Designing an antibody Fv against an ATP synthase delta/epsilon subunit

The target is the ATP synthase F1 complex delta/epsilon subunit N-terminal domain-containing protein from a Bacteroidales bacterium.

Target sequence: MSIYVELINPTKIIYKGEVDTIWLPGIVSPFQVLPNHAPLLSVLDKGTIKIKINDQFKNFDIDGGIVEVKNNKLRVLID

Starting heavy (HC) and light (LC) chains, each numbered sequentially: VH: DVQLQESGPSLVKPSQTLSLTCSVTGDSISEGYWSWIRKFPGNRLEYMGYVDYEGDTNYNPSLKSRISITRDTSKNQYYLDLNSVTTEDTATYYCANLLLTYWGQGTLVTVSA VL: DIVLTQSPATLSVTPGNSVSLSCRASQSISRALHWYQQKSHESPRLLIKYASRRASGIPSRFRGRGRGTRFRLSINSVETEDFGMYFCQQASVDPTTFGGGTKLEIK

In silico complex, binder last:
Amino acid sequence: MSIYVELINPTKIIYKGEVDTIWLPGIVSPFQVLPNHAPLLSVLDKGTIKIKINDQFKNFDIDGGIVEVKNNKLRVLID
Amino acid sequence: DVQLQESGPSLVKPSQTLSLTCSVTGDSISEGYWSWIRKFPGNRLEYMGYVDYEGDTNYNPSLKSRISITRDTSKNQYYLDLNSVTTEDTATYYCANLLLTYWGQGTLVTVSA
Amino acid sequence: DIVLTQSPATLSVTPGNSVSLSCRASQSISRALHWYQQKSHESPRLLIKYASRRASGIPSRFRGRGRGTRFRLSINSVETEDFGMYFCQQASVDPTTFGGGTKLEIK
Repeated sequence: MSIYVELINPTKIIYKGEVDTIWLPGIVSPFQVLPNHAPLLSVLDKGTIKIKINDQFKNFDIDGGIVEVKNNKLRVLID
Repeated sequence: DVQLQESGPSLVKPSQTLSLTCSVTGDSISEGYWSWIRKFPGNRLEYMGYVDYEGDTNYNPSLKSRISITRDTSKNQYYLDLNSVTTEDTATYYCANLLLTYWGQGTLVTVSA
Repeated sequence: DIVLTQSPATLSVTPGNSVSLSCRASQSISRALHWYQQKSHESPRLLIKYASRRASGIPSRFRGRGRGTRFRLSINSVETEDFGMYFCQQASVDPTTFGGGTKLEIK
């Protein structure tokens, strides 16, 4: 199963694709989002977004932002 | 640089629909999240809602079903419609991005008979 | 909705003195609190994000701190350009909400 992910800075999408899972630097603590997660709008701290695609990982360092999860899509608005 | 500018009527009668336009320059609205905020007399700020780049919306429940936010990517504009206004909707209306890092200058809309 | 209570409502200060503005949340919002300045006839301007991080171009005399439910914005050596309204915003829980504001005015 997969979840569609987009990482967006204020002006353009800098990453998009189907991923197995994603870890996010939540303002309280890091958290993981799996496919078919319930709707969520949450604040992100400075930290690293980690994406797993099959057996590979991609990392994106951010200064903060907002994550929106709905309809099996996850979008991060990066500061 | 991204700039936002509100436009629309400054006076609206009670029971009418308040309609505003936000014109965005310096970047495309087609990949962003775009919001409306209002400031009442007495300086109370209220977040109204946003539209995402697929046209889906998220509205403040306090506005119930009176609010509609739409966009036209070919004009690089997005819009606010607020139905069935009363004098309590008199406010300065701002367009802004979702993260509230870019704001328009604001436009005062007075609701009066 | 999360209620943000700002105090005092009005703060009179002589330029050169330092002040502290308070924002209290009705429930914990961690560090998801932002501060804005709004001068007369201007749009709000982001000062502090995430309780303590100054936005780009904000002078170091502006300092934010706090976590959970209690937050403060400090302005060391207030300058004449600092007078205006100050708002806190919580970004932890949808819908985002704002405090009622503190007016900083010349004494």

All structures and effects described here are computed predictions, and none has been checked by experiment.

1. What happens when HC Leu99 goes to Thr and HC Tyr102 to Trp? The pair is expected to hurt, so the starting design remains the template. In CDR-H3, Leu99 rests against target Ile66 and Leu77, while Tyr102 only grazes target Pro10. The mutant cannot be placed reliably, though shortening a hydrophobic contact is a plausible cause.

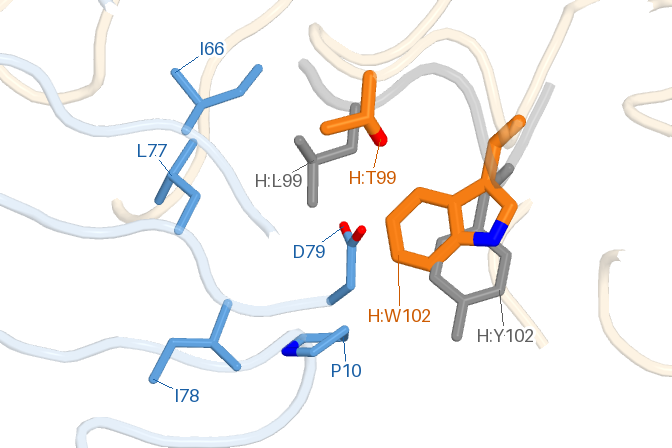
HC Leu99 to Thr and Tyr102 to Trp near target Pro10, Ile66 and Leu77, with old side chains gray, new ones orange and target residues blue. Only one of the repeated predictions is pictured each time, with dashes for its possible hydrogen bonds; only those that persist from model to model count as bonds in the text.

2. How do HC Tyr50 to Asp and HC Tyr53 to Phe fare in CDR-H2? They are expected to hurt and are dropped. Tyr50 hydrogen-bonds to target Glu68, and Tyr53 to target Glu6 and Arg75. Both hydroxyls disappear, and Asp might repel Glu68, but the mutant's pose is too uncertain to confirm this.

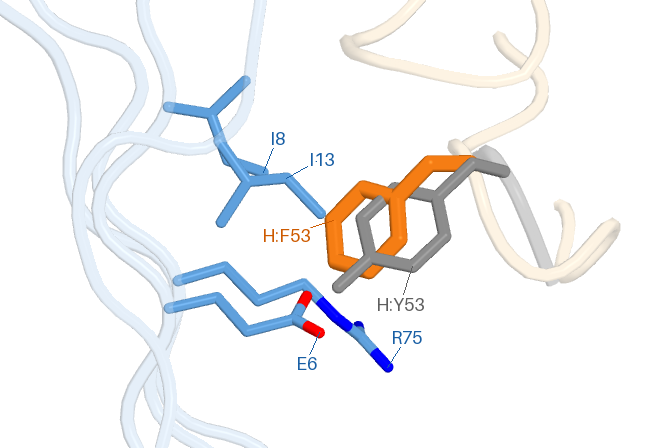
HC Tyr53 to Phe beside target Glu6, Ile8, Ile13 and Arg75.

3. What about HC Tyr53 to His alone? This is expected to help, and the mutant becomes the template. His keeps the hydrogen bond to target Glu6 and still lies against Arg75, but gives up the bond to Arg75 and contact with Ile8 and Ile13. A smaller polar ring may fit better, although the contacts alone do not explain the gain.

Exercise prompt
A bare number is the whole answer: how many lines in the entries contain "predictions"?

Result for this task
2